C&W Soars on Sell-Off Speculation
The operator is playing down the rumors. "We are entirely focused on building the value of our two individual businesses -- U.K. and International," says a C&W spokeswoman. "We are in the early stages in terms of both businesses and there is more work to do. As such, any discussion of spinning off our businesses is premature."
But the speculation was enough to edge up C&W's share price by 10 pence, more than 5 percent, to 192 pence early Monday, though by late afternoon the stock stood at 186 pence, up 5 pence, or nearly 3 percent.
Anything that boosts C&W's stock takes the carrier's top executives closer to a substantial financial windfall. If C&W's share price reaches 228 pence by 2010, 60 of the operator's senior executives will share a bonus worth more than £200 million ($400 million).
John Pluthero, group managing director for the U.K. business, and Harris Jones (the man with two surnames), who runs the International business, would each pocket up to £20 million ($40 million) if that share price target is reached. While it's still some way off that 228 pence threshold, C&W's share price has more than doubled since it announced its structural separation, the departure of its CEO, and a radical re-appraisal of its U.K. business. (See C&W Says Ciao to Caio and C&W Stuns With Job & Customer Cuts.)
And in the past year it has also completed the construction of a new data network, and reported improved financial results. (See C&W Neuters Bulldog, C&W Completes NGN Rollout, and C&W Reports H1.)
C&W's U.K. business unit is now 15 months into its radical restructuring program to streamline operations and focus on its most lucrative, large U.K.-centric enterprise customers. In February 2006, the company announced it would cut its customer base from 30,000 to 3,000 and reduce headcount from 5,500 to between 2,500 and 3,500. (See C&W Stuns With Job & Customer Cuts, C&W Updates on UK, Pipex Targets C&W Users, BT Hovers Over C&W Customers, and Rivals Fancy C&W's Castoffs.)
Then in June, the operator exited the U.K. consumer broadband market and planned to use its local loop unbundling (LLU) network -- which it acquired with Bulldog -- to provide wholesale capacity to service providers and access services to large enterprises. The operator sold its residential and small business broadband customer base to Pipex Communications plc for £12 million ($24 million) in September. (See C&W Neuters Bulldog, C&W Unveils Wholesale Strategy, and Pipex Buys Bulldog Base.)
The operator will give an update on this program when it reports full year results on May 24. But one analyst says phasing out small-to-medium sized business customers has not been straightforward.

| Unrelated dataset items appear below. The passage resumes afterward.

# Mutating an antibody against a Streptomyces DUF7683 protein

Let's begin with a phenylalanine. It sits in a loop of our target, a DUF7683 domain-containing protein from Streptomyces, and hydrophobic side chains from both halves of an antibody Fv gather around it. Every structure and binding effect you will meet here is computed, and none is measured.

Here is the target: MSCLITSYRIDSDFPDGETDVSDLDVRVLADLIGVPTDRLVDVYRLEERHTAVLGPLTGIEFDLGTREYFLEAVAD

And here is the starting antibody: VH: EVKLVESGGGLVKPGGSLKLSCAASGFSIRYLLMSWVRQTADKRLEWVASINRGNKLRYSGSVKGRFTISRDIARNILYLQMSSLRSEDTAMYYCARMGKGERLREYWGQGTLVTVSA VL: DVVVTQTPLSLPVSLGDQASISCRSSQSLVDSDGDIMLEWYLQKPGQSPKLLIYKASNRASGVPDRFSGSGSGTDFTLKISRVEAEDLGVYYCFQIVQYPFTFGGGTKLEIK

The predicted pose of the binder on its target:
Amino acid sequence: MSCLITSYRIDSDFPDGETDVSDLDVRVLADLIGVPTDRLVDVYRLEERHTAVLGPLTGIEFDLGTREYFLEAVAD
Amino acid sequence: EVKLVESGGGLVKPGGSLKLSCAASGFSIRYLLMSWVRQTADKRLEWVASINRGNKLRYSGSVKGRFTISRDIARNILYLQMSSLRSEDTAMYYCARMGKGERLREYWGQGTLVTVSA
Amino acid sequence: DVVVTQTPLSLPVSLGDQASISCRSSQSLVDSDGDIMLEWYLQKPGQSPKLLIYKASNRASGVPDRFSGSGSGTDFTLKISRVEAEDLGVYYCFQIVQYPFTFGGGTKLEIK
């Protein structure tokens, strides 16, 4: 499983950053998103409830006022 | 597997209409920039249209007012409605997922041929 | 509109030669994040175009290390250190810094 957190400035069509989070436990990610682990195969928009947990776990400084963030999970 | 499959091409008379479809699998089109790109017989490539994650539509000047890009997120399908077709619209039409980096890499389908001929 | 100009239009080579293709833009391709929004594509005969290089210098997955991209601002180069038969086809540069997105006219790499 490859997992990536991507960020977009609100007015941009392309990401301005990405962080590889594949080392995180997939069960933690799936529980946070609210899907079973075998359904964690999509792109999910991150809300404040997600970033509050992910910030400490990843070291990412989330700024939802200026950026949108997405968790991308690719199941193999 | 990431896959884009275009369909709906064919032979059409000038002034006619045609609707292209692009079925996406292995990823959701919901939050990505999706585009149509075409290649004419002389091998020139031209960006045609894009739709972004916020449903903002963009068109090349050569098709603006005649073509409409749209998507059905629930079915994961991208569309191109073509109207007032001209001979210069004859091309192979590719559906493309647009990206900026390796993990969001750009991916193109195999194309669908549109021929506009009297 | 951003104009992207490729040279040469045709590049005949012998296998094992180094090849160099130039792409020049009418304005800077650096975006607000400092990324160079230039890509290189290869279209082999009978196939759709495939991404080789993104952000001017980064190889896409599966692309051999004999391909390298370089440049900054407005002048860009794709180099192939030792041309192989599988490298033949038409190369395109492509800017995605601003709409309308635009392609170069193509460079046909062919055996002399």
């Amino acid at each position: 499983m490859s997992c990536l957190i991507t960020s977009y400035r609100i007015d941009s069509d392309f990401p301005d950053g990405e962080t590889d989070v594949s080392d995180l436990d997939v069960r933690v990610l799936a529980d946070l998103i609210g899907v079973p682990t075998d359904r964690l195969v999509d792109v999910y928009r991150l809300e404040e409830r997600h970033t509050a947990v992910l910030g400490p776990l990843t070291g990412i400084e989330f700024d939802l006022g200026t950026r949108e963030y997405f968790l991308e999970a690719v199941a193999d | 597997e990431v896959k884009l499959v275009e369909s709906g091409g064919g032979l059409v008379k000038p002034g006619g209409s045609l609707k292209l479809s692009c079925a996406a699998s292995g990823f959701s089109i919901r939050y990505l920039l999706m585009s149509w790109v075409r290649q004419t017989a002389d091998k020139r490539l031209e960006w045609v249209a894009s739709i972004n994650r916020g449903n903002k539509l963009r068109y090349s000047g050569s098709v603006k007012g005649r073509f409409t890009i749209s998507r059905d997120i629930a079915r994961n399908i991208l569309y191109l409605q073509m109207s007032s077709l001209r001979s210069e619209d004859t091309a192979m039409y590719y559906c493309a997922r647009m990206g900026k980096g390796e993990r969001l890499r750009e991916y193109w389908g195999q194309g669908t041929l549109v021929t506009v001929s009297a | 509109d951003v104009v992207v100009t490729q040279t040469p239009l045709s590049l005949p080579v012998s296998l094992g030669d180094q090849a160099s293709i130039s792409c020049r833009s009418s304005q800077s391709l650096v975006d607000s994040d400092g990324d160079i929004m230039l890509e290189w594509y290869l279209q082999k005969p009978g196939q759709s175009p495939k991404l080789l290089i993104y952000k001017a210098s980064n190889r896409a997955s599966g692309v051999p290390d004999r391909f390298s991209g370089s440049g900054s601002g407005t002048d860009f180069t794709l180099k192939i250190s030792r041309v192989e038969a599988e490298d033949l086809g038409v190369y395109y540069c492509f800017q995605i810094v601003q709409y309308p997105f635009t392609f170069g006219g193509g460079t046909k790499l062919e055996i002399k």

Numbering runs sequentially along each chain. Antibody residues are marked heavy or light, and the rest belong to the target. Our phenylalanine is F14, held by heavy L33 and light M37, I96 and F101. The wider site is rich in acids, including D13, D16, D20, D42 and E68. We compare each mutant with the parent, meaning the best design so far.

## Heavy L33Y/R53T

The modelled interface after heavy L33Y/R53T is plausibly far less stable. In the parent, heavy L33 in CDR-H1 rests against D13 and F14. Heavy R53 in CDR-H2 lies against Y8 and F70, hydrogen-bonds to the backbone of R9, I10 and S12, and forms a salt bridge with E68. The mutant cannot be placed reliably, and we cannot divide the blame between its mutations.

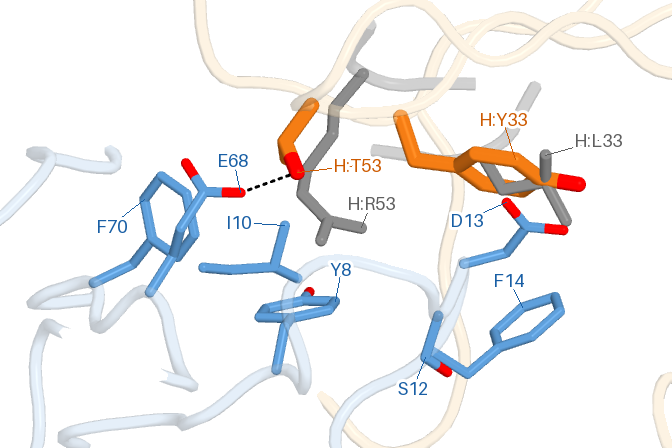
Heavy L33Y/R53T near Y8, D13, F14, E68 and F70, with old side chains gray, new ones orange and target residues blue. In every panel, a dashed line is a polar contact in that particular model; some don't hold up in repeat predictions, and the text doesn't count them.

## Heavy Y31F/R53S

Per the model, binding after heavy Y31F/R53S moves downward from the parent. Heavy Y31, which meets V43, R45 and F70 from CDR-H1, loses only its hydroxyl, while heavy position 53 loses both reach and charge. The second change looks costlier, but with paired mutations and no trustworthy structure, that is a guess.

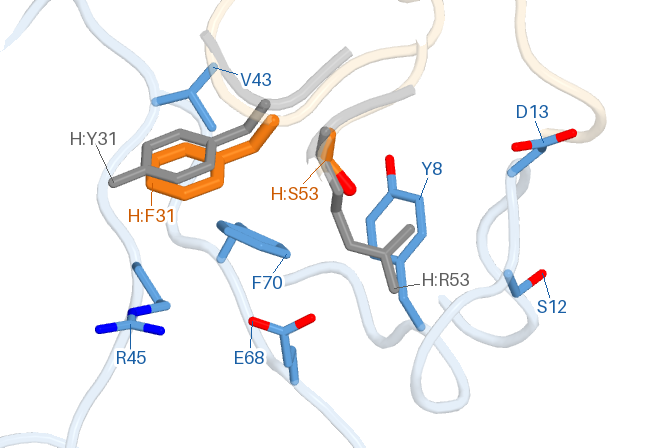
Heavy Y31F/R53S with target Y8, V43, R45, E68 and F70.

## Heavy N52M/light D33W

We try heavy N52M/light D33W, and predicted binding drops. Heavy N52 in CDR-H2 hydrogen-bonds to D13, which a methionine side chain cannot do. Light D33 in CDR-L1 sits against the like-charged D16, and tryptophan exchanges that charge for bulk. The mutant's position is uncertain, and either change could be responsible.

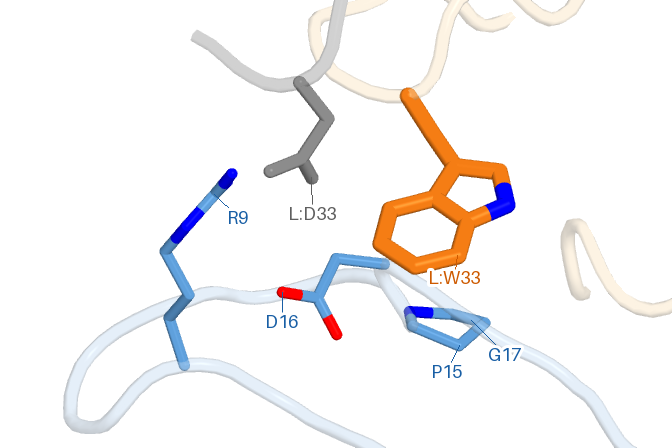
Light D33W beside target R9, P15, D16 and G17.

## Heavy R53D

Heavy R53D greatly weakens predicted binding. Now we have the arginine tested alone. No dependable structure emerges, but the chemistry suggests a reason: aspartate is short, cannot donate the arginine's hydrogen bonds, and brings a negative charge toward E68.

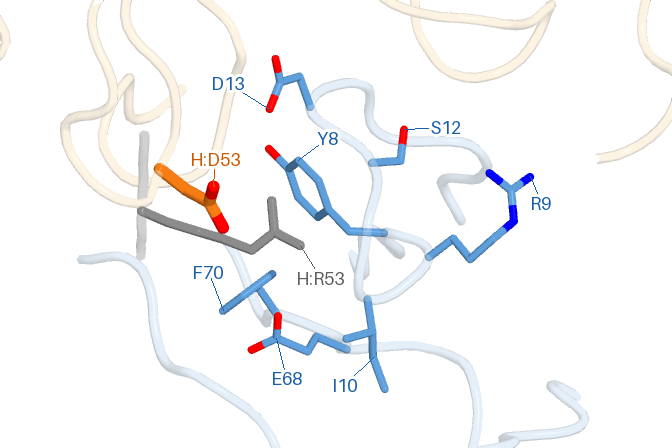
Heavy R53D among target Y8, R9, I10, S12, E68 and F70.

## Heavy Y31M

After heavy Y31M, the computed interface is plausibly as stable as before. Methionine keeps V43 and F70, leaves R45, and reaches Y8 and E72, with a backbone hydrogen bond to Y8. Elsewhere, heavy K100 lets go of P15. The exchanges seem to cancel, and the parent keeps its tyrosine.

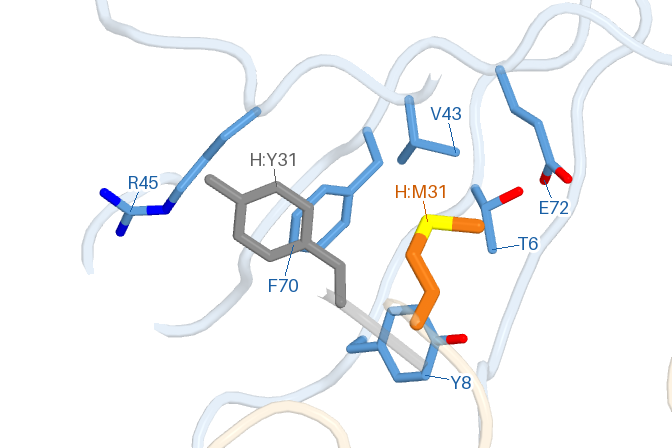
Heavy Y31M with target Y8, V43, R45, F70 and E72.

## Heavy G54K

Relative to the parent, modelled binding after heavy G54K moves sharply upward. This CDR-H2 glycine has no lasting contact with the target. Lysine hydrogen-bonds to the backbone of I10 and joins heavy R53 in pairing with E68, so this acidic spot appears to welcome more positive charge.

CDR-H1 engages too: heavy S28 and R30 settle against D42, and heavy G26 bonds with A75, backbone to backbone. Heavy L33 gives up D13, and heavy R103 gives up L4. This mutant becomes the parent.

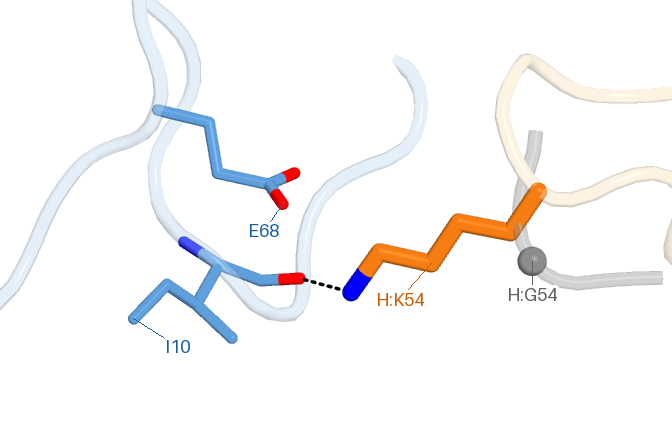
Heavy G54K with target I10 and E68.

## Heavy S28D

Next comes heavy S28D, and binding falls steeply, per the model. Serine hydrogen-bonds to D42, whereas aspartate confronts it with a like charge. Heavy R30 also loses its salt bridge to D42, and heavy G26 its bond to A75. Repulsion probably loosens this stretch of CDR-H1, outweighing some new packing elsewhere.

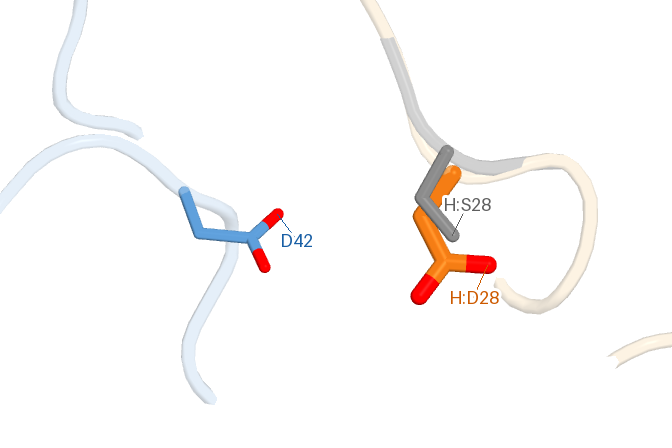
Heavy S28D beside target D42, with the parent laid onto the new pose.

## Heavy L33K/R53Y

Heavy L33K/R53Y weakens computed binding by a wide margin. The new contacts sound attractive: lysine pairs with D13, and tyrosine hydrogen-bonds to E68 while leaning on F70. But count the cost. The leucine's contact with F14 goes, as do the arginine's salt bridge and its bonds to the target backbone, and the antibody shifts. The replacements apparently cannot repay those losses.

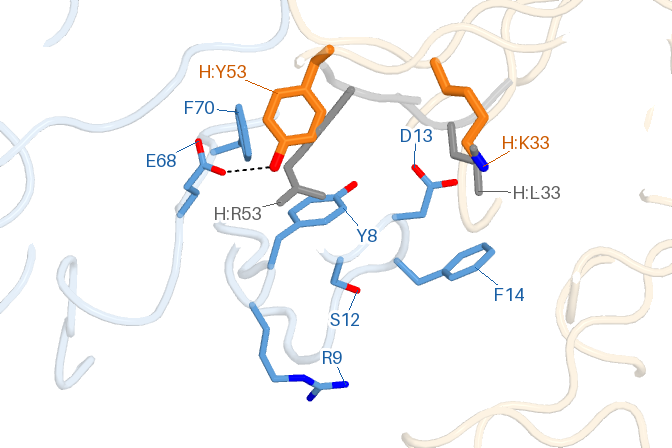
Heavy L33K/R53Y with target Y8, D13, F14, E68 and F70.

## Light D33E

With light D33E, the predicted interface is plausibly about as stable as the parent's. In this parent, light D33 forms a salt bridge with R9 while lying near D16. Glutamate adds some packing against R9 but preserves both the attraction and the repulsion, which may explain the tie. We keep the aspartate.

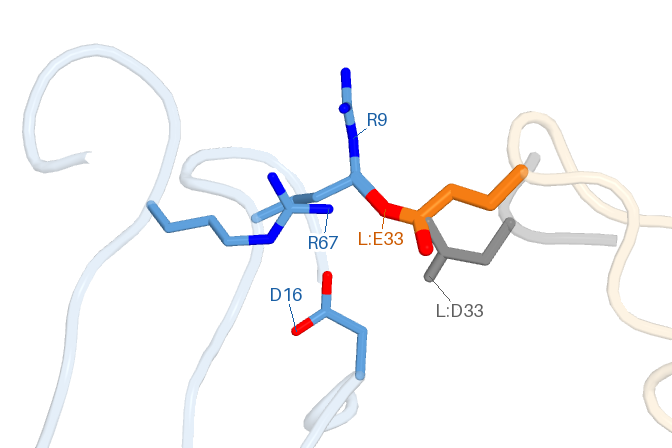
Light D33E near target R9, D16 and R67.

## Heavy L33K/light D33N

"Disconnecting the smaller ones took a lot longer than expected, simply because billing systems made it hard to identify which ones were not making money for C&W," says David Molony, senior analyst at Ovum Ltd.
Molony adds that C&W's international operations could be a good target for a global operator or private equity investors.
Having slimmed down and refocused, C&W shouldn't have too much trouble attracting the attention of the cash-laden private equity community, which has already shown an appetite for telecom acquisitions. Irish carrier eir and Danish incumbent TDC A/S (Copenhagen: TDC) have both been taken over by private equity groups. (See Eircom Accepts Offer, TDC Unveils $12B Offer, NTC Completes TDC Offer, and Eurobites: A Private Affair.)
Cable & Wireless will announce new names for its U.K. and International business units on May 24 as they are not exactly accurate. The UK business actually spans Europe, Asia, and the United States and serves large enterprise customers that need international connectivity, while the International business operates in island economies -- such as Panama, the Falklands, and Caribbean countries -- and delivers consumer mobile and broadband services.